Only the K20 and K20 sequences are confidently linked to plate tectonic events elsewhere in the Westralian Super Basin. Assignment of other Browse Cretaceous sequences to specific plate tectonic events outside of the Westralian Super Basin (e.g., separation of Greater India-Australia and Antarctica-Australia, midocean ridge reorganizations) has been attempted in several studies but must be considered tentative. The main intrabasinal influence on accommodation and sequence architecture in the Browse Basin was enhanced subsidence in depocenters over the Paleozoic rift system, between pre-Cretaceous structural highs.

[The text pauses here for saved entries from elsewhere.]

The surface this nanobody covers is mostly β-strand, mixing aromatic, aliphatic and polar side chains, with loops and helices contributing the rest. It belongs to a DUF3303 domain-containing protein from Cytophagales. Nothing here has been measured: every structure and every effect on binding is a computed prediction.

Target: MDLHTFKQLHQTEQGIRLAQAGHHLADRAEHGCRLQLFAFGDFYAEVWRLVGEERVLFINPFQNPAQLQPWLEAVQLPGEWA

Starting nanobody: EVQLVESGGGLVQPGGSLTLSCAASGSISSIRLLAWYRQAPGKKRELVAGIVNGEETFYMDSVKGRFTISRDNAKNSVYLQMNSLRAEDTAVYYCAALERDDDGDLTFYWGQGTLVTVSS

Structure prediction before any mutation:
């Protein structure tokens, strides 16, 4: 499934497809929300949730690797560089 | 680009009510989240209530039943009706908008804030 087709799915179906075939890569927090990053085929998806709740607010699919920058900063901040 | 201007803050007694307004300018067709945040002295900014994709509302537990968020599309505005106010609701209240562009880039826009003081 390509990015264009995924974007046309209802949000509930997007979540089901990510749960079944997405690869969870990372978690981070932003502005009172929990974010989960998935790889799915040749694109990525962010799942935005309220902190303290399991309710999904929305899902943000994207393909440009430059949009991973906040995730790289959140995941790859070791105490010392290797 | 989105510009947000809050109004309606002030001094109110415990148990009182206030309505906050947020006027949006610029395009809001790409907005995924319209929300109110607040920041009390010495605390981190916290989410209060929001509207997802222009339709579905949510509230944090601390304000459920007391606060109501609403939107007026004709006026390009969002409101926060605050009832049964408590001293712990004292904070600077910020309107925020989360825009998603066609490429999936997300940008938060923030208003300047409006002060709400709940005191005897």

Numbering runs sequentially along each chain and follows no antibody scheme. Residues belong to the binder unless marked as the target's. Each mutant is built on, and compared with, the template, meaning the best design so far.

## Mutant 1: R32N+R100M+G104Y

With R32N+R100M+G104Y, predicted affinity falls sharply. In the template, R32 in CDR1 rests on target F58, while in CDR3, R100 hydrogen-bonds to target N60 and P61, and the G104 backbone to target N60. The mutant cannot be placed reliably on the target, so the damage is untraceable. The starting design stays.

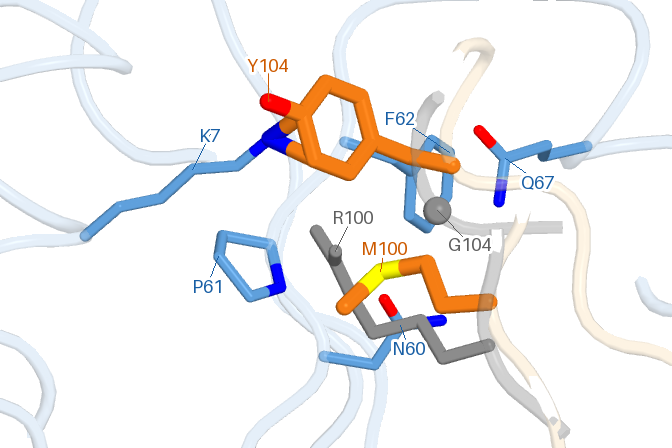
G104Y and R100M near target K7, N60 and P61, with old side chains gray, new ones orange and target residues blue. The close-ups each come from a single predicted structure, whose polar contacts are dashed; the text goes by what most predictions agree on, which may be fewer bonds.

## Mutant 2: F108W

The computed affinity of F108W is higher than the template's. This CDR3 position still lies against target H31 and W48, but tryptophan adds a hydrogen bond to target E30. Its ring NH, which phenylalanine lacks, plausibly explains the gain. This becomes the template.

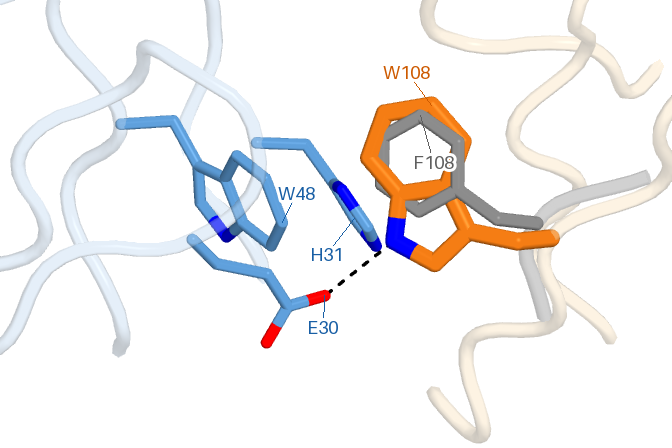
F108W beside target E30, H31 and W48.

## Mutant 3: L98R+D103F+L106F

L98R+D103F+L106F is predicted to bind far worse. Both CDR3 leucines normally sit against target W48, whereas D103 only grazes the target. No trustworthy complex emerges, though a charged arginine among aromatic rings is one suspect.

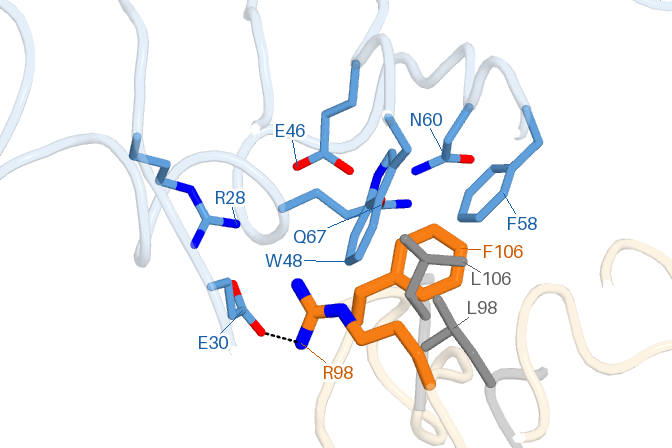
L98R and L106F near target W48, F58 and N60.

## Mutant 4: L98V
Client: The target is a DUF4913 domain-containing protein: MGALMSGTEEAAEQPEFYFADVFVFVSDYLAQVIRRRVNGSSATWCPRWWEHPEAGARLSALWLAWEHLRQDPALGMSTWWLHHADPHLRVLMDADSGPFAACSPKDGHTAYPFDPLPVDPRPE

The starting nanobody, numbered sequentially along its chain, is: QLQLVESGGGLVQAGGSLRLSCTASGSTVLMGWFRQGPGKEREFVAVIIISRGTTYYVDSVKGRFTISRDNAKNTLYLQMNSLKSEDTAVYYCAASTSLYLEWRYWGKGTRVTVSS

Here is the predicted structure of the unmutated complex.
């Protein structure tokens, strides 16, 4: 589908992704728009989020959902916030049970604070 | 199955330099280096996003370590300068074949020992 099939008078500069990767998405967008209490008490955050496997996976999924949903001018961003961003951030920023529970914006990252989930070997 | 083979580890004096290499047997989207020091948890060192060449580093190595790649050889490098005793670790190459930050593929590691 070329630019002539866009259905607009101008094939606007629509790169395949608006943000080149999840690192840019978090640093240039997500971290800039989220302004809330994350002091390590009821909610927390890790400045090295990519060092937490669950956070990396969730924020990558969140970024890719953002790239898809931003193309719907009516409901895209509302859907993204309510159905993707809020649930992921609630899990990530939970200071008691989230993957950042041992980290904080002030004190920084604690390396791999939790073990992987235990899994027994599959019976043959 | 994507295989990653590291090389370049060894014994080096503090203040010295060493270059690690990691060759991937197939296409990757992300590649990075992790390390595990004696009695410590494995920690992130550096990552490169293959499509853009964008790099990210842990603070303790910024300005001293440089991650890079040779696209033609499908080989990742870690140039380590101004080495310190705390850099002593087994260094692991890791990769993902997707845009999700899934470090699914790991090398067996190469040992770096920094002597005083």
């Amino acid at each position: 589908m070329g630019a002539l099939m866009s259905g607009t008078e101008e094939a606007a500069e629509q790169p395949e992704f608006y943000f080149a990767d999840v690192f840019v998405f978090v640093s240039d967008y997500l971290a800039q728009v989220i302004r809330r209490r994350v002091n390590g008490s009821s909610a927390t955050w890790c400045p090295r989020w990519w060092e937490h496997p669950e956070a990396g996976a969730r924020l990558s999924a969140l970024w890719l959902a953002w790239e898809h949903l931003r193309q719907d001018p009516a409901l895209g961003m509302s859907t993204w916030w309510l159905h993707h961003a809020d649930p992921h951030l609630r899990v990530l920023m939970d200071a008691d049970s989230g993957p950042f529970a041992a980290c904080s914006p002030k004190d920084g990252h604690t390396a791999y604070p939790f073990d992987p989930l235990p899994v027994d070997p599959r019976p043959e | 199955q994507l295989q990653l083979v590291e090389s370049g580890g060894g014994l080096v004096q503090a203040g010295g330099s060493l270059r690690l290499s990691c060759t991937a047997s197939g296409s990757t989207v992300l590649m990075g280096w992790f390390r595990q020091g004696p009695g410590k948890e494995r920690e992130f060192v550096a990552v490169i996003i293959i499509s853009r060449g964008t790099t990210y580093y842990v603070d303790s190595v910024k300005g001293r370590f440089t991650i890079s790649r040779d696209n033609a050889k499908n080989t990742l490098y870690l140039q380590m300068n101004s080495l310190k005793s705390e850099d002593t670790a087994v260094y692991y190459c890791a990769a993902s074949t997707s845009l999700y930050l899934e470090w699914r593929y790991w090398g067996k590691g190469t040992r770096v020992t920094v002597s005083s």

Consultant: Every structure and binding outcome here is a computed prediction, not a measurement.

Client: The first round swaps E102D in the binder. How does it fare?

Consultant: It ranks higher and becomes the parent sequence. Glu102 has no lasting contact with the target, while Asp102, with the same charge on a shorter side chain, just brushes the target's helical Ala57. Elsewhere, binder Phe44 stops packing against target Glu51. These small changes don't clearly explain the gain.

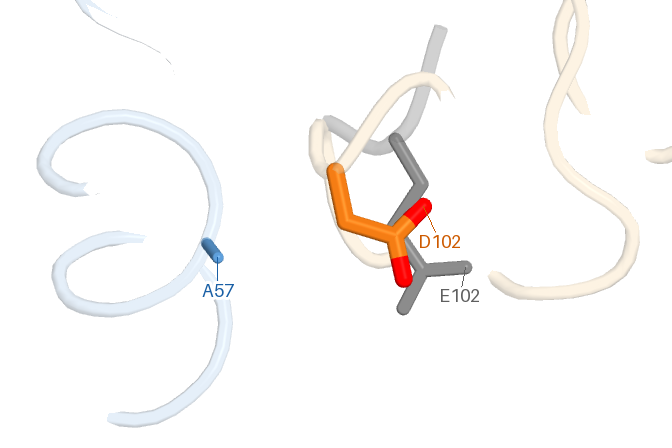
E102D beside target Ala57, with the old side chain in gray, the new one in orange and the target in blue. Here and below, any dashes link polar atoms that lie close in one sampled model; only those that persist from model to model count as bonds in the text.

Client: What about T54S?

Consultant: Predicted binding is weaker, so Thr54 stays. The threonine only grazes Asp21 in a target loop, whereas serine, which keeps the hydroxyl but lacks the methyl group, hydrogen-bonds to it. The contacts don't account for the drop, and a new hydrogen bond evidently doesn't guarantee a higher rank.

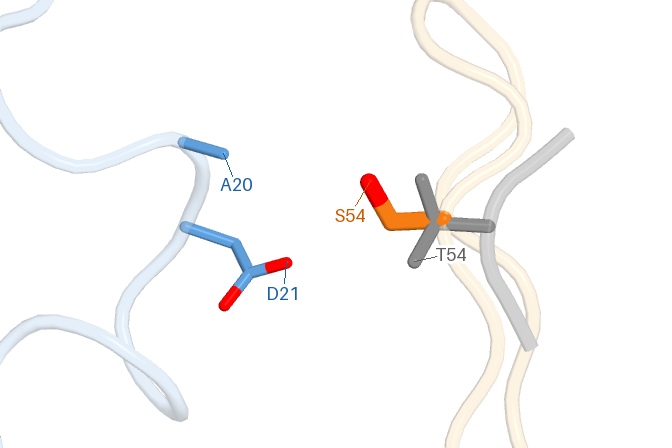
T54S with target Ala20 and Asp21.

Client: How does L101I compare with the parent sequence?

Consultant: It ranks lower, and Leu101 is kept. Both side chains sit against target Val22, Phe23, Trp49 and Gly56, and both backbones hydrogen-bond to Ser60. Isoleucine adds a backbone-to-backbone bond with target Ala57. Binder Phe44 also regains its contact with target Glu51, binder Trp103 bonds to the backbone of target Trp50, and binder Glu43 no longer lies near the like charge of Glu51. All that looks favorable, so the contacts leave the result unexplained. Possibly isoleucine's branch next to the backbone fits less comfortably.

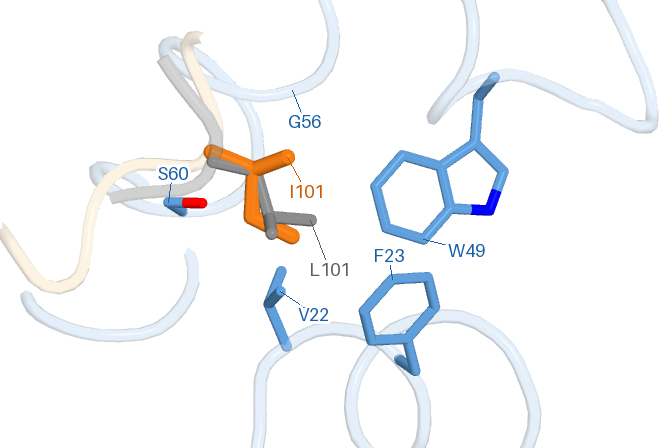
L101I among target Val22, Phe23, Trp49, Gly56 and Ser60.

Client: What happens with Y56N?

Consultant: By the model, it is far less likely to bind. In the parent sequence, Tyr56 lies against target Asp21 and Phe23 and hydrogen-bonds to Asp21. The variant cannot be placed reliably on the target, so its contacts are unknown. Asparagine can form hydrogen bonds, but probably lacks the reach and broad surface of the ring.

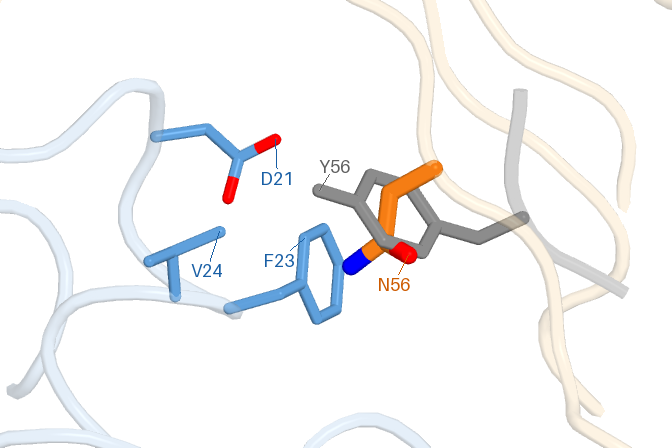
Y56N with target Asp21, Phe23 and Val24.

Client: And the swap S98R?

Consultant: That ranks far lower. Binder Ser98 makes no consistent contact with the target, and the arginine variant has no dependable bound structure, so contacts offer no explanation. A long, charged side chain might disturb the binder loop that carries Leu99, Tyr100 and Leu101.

Hydrocarbon Plays and Systems

Browse Cretaceous sequences include five GDEs (sand-prone platform, mud-prone platform, slope, basin-floor, submarine fan) based on clinoform geometry and are characterized by integration of the lithological description of drill cuttings and wire-line log information from wells. Mapping has yielded the spatial distribution and hierarchical stacking arrangement of GDEs and therefore source, reservoir, and seal play elements at the regional scale. The integrated sequence stratigraphic and GDE framework outlined here provides improved geological context for proven and conceptual hydrocarbon plays in the Browse Cretaceous succession. Moreover, the sequence stratigraphic approach used here predicts the arrangement of play elements in areas of the basin that are untested by drilling and thereby better constrains the distribution of petroleum systems that exist in the Browse Cretaceous succession. We speculate, for example, that the K30–K42.0 reservoirs on the Yampi shelf (e.g., Cornea field) may extend southwest along basin strike. However, we also observe from our GDE maps that these reservoirs may be absent or too distant from Caswell-Barcoo source kitchens to form accumulations over the adjacent Leveque shelf.